WORK TO BE COMPLETED
Among the records below, find the lines that contain "SNASREFLRQILKSPHAEYLLKIALYMFEDQLEDAEDDDDDEKIEEARELIEEAKELLKEAEQ" and copy each of them.
[PROVIDED ENTRIES]
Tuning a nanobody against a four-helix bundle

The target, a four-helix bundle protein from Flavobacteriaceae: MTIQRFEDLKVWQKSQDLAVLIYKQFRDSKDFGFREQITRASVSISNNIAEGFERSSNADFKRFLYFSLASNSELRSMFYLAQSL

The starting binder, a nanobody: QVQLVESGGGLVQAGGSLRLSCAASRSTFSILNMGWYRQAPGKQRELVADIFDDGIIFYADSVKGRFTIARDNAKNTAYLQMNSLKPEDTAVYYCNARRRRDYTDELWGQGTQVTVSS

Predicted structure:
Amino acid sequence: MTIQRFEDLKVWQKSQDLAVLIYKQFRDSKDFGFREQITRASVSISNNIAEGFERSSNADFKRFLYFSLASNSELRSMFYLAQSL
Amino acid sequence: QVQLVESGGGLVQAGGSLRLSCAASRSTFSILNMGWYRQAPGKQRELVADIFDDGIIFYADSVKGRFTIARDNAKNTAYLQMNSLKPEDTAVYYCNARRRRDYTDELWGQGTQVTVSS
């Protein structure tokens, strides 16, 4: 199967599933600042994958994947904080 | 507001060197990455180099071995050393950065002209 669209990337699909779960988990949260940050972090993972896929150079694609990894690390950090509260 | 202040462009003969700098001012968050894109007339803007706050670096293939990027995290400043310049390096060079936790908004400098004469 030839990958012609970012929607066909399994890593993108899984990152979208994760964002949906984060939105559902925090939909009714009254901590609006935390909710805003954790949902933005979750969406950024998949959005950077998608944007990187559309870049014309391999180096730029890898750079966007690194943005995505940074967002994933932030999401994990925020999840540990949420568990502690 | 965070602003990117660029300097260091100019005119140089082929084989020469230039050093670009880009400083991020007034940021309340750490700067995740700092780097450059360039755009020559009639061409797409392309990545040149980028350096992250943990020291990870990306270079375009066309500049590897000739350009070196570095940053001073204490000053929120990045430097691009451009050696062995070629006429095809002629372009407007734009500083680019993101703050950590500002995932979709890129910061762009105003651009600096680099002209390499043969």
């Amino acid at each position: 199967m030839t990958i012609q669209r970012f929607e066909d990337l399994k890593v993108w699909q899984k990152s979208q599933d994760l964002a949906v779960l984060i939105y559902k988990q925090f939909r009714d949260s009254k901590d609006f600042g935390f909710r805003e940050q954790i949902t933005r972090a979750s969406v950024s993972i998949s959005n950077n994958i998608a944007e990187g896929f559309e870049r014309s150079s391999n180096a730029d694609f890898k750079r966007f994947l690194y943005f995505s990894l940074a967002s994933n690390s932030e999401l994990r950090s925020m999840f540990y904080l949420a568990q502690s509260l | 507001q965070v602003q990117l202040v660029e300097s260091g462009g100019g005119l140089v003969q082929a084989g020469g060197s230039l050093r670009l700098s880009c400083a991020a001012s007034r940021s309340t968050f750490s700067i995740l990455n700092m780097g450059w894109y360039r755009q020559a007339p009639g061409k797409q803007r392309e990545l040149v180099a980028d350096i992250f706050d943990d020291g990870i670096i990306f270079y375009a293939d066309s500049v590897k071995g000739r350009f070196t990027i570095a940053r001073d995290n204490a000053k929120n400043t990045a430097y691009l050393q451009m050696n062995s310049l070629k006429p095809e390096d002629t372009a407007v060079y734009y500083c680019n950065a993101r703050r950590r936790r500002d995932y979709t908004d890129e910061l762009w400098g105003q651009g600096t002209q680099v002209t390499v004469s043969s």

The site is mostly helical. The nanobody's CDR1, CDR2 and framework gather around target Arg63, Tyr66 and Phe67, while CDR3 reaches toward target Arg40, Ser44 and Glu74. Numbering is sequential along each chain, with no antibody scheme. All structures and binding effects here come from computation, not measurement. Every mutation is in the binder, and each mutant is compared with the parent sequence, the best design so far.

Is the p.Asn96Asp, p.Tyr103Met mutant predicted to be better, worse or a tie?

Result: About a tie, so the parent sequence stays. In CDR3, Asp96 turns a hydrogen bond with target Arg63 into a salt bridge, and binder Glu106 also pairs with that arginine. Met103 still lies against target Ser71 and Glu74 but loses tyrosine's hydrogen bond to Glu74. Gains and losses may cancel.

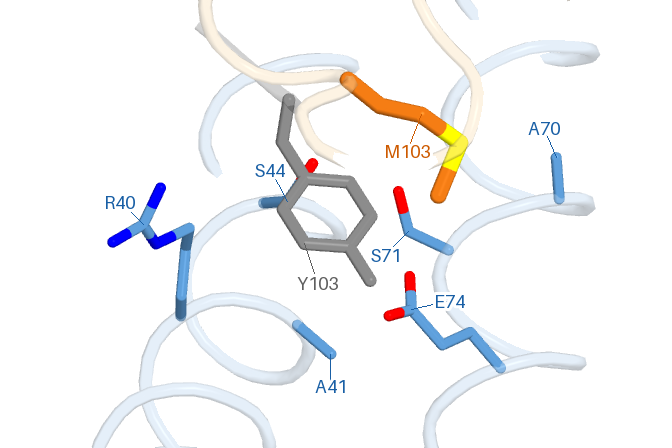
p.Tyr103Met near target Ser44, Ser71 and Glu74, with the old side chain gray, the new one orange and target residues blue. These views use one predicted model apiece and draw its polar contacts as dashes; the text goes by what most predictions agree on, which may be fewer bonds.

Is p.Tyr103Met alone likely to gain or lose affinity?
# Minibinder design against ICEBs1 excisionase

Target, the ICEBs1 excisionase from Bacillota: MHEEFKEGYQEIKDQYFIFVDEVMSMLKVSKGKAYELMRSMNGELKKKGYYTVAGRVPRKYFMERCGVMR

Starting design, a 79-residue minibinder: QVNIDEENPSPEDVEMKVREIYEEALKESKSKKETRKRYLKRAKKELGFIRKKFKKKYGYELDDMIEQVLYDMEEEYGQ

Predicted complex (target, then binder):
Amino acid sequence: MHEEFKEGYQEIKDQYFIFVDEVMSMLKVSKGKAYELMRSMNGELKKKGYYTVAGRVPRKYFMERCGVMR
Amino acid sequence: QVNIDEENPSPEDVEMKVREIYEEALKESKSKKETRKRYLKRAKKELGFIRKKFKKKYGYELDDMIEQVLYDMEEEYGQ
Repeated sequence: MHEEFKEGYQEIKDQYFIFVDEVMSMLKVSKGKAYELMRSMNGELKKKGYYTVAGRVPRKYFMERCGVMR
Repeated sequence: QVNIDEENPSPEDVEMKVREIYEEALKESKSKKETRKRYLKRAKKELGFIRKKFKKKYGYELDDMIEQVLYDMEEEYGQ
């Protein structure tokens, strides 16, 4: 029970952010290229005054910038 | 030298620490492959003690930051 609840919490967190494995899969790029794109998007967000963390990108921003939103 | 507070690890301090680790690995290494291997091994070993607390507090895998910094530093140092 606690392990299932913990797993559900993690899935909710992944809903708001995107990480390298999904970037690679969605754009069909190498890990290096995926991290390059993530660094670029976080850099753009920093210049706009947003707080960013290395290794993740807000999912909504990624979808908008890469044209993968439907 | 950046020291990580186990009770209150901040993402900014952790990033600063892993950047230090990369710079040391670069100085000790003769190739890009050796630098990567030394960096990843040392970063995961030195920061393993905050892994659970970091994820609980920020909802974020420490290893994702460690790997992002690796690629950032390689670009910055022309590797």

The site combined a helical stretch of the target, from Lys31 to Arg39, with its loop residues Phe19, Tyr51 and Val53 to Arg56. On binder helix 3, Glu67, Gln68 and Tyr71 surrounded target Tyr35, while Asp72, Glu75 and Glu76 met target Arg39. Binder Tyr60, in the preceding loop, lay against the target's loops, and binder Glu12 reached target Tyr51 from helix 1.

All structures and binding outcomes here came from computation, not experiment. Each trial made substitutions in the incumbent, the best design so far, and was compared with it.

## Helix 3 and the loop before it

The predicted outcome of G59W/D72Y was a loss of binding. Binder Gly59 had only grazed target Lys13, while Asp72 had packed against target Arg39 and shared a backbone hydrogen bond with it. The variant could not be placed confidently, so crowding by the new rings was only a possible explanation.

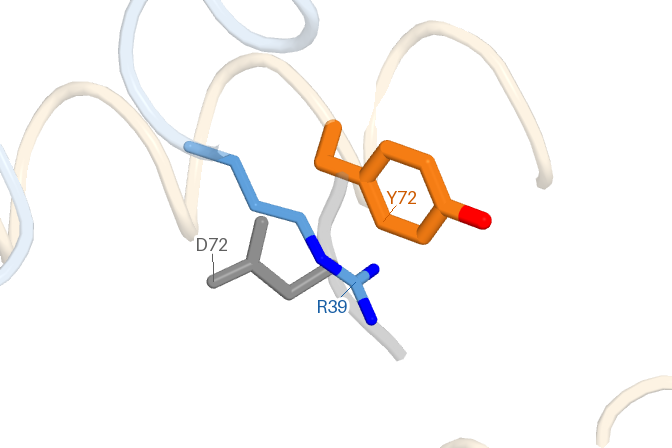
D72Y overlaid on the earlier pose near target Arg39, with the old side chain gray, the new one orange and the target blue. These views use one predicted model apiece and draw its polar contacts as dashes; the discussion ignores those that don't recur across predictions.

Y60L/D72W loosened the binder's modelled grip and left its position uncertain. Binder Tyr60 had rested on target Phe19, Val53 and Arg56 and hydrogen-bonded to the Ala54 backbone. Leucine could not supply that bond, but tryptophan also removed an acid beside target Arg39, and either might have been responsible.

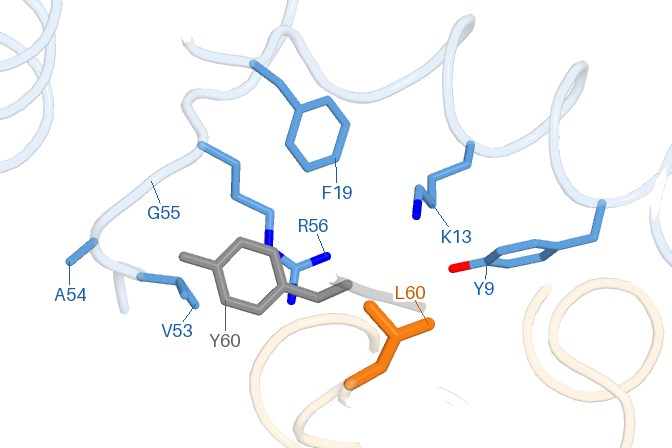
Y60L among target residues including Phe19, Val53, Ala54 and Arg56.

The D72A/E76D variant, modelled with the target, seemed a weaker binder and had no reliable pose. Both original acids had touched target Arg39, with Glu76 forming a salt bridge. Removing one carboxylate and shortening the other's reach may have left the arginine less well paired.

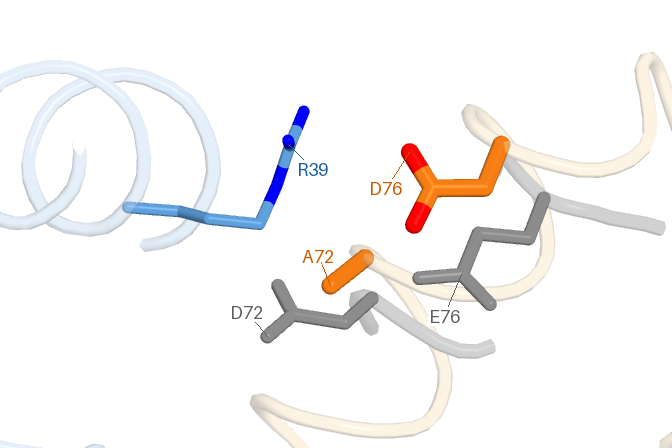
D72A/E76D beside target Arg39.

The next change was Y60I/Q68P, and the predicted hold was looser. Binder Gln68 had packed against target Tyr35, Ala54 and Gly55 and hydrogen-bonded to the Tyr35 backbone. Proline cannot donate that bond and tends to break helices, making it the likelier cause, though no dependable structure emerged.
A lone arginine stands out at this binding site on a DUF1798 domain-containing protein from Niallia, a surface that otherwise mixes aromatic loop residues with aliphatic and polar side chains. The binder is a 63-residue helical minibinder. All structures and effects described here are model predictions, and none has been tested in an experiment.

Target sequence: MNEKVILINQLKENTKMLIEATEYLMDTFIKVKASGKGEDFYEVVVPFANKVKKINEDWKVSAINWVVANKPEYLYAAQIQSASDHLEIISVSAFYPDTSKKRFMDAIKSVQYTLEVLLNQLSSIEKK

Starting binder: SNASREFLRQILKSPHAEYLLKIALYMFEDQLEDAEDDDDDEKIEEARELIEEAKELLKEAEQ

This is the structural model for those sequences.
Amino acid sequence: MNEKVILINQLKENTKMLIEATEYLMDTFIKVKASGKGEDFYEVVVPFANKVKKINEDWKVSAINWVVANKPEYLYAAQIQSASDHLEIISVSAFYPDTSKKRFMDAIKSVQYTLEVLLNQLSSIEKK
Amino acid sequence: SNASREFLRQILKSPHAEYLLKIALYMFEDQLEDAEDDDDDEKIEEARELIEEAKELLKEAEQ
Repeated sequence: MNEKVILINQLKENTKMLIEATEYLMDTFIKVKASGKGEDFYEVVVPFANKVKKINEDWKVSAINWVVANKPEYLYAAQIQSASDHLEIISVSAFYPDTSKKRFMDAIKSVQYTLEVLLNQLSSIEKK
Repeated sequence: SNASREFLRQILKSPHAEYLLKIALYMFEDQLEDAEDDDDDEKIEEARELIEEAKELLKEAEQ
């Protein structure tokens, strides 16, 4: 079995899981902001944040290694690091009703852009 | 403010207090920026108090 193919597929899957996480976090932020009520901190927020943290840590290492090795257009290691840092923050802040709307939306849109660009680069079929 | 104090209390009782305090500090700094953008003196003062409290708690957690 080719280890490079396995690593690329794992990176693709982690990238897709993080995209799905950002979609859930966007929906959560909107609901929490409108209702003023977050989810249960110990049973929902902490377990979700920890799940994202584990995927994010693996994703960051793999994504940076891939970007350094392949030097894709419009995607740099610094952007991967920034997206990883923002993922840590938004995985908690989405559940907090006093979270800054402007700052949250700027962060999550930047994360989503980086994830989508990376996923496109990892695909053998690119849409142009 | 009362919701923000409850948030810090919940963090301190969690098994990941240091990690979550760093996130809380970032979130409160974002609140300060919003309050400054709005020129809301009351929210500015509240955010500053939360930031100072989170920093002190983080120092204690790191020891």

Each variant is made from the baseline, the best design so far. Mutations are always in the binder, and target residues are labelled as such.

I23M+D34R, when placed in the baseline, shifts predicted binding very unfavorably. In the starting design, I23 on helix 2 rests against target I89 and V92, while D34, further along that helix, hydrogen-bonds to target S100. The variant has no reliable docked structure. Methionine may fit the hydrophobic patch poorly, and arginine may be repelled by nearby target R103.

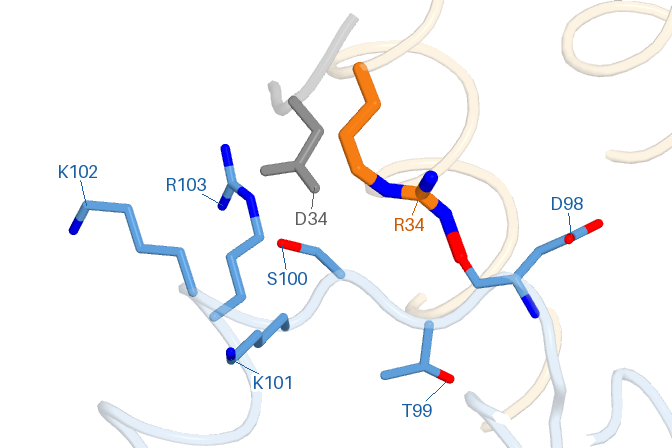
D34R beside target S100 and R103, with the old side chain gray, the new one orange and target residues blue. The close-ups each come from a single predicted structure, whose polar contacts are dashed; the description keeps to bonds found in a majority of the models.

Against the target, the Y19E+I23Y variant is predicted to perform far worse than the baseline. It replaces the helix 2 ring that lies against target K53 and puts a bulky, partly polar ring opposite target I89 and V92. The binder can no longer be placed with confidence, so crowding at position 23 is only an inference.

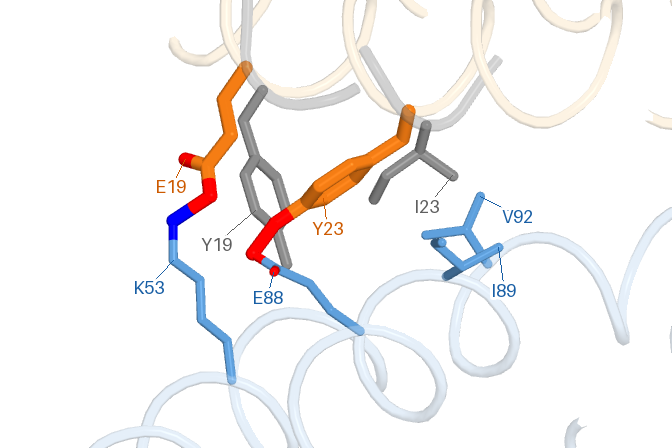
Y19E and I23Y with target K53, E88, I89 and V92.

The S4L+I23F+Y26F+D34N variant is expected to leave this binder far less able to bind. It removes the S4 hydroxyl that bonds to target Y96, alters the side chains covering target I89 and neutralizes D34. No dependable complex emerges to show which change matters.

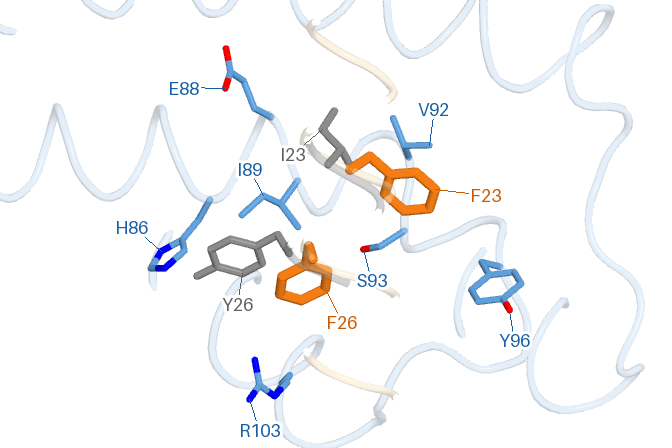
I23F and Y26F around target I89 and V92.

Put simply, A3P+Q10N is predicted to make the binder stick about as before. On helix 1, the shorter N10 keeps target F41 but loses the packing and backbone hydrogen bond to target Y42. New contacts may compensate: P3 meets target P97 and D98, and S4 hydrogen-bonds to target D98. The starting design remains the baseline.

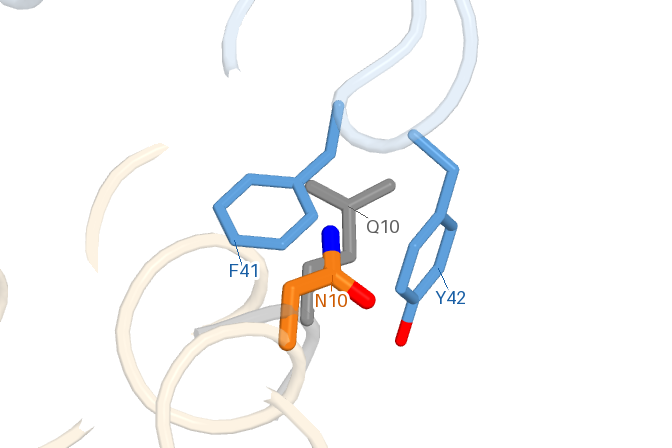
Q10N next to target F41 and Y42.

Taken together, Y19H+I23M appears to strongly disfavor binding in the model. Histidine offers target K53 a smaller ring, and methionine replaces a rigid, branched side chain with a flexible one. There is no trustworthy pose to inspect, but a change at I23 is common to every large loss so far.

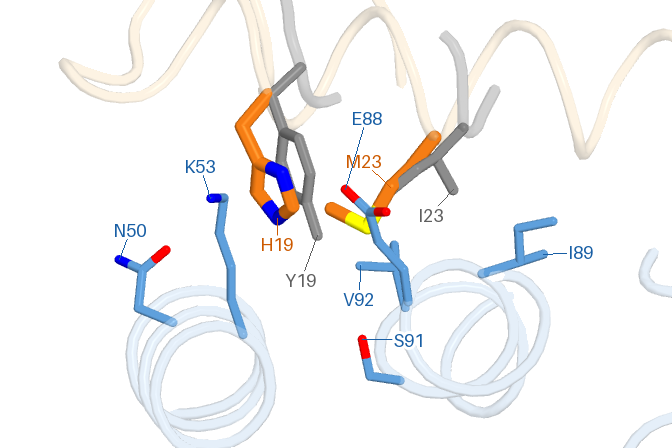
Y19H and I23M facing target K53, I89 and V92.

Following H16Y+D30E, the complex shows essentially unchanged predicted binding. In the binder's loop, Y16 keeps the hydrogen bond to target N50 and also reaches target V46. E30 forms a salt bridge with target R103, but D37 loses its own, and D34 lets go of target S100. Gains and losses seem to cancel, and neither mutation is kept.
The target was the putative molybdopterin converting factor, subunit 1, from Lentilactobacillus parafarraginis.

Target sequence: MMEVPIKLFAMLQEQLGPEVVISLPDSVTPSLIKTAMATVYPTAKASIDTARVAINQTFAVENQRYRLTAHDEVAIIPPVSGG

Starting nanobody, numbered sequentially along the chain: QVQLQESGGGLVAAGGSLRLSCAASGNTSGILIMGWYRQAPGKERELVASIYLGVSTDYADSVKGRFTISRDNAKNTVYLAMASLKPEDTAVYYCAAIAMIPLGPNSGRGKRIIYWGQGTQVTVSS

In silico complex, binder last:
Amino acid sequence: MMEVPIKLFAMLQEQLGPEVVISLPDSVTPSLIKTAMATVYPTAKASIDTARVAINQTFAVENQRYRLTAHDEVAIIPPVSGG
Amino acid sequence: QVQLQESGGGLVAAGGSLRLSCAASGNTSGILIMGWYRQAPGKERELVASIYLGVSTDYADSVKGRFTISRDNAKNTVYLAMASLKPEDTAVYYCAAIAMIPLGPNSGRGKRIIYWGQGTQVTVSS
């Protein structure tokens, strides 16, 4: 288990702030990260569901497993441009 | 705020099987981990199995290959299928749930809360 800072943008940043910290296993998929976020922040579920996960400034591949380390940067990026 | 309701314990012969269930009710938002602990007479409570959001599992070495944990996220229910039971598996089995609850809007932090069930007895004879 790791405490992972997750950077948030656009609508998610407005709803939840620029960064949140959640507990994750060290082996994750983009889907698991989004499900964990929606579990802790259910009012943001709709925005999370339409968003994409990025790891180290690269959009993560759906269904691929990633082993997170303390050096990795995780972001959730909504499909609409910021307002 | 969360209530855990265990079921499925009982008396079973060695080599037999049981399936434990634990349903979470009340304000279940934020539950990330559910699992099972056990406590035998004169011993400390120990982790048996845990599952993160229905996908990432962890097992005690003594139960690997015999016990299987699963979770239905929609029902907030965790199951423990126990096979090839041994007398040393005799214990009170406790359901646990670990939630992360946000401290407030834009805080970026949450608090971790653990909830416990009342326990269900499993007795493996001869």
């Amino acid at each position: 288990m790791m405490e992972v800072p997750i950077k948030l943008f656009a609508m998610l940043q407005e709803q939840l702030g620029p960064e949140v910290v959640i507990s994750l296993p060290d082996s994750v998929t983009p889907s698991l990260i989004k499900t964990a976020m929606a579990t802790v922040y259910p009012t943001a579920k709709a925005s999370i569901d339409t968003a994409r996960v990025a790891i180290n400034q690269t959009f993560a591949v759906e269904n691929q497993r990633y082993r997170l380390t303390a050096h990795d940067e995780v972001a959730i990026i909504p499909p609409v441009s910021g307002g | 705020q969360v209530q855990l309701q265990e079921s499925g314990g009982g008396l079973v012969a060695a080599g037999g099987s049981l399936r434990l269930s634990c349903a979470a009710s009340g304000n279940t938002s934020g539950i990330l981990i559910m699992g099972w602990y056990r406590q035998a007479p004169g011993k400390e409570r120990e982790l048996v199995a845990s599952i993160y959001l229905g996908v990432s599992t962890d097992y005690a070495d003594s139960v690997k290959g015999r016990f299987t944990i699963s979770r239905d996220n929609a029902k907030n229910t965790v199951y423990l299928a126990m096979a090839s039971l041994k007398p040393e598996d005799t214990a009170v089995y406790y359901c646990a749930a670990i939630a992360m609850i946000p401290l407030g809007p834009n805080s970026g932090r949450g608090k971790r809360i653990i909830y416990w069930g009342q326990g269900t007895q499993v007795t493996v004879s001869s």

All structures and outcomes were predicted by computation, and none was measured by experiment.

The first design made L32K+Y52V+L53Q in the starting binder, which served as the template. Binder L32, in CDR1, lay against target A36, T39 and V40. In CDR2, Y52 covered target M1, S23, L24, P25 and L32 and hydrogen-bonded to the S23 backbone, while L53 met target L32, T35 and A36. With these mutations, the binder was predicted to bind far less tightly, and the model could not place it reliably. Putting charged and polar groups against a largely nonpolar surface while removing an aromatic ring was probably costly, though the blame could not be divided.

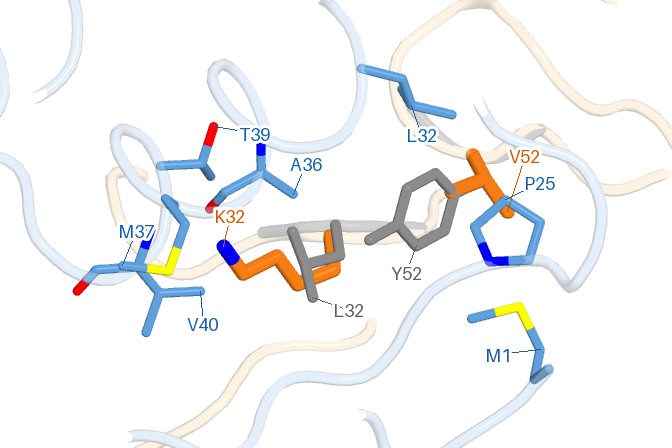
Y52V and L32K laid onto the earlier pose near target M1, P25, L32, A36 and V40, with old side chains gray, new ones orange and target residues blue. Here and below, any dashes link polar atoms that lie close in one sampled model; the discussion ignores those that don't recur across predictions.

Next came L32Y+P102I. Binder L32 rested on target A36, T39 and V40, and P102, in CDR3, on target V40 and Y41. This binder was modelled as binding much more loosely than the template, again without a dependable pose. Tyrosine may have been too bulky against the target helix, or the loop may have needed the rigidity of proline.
[/PROVIDED ENTRIES]
YOUR SOLUTION
Starting binder: SNASREFLRQILKSPHAEYLLKIALYMFEDQLEDAEDDDDDEKIEEARELIEEAKELLKEAEQ
Amino acid sequence: SNASREFLRQILKSPHAEYLLKIALYMFEDQLEDAEDDDDDEKIEEARELIEEAKELLKEAEQ
Repeated sequence: SNASREFLRQILKSPHAEYLLKIALYMFEDQLEDAEDDDDDEKIEEARELIEEAKELLKEAEQ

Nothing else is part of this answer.